I recently came across a neat video on YouTube where David Crane (the creator of Pitfall and the even more impressive Pitfall II) gave a talk on how the amazing effects in these games were accomplished.
The Atari 2600 was, initially, really only designed to play two games: Pong and Combat. Its hardware was built around two “player” sprites and three “missile” or “ball” sprites. Not only that, but the display was built one line at a time. The game code in the cartridge had to keep track of which line it was on and then display the line when the right time came.
It had to do all this in real time, before the beam swept across the screen again!

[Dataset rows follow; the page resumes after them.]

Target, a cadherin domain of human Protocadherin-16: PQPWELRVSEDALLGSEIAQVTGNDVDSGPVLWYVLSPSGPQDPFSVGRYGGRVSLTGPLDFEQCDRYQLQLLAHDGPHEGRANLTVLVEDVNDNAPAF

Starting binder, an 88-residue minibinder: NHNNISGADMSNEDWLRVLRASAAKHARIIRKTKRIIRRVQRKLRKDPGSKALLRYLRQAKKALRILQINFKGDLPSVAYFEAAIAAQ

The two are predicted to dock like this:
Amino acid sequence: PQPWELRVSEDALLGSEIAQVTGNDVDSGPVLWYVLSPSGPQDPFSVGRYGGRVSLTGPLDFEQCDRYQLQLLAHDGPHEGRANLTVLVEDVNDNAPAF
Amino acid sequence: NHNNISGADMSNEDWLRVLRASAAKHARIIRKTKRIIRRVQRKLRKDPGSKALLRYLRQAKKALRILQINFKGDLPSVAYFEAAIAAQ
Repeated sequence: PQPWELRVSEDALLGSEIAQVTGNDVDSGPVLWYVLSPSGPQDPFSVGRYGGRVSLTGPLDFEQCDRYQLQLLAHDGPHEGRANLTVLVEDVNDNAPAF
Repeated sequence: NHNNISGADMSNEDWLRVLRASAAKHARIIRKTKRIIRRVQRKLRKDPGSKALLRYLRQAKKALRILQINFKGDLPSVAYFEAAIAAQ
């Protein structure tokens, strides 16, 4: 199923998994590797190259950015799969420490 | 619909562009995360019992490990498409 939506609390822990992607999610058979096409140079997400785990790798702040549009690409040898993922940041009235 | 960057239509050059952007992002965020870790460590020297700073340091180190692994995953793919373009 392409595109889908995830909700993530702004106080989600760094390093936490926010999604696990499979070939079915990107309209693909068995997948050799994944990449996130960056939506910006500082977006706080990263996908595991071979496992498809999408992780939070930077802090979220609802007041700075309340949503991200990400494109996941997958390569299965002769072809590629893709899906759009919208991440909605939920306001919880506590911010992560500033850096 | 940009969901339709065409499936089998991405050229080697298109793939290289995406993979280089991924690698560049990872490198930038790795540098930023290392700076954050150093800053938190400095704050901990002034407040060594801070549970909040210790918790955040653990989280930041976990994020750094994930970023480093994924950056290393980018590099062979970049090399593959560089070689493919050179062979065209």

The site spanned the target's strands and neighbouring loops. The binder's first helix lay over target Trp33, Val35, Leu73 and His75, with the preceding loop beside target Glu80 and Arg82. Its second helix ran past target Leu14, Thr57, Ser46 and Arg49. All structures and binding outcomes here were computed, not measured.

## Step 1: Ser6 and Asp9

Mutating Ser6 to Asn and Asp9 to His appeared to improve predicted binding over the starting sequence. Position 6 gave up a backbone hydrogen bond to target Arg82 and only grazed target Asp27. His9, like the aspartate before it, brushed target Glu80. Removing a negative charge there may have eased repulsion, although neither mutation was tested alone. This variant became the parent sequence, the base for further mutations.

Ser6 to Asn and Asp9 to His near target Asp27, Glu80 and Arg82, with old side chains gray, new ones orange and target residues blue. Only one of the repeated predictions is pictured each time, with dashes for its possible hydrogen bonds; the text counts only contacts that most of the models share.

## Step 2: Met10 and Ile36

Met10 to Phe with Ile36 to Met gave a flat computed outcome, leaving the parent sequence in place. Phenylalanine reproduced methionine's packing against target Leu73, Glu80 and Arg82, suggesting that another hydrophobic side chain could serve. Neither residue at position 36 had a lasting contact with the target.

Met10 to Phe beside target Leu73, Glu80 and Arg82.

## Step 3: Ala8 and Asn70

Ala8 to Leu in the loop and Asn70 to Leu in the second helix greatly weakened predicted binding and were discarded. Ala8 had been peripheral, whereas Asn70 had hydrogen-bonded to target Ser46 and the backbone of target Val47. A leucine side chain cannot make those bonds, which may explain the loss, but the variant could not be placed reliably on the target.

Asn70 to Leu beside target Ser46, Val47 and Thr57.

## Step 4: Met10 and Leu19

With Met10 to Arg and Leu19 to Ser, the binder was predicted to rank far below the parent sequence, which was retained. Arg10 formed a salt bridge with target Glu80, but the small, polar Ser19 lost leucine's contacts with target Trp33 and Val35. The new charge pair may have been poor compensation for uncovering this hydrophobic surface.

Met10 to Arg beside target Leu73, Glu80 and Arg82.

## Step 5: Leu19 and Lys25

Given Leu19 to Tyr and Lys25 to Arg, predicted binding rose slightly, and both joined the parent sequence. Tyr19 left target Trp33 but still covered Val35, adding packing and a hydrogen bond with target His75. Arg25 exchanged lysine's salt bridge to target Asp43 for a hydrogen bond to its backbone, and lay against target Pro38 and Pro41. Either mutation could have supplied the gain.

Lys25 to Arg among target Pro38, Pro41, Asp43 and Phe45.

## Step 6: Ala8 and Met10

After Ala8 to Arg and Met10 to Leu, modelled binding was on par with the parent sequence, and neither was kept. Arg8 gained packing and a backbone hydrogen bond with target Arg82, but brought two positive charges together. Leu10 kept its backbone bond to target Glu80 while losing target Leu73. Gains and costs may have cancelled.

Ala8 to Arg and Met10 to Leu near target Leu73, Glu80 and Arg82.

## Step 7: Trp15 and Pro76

How did Crane and other developers convince this system to produce complex games such as Pitfall? By employing every trick in the book, and writing more than a few new ones into the margins for good measure. (Why did the background graphics in some games look weird? That was actual machine code being displayed, due to a lack of space to store bitmaps!)
Crane’s talk (including a Q&A session) is just over an hour long — but this is time well spent for anyone interested in the nuts and bolts of making computer games. These guys made magic out of almost nothing.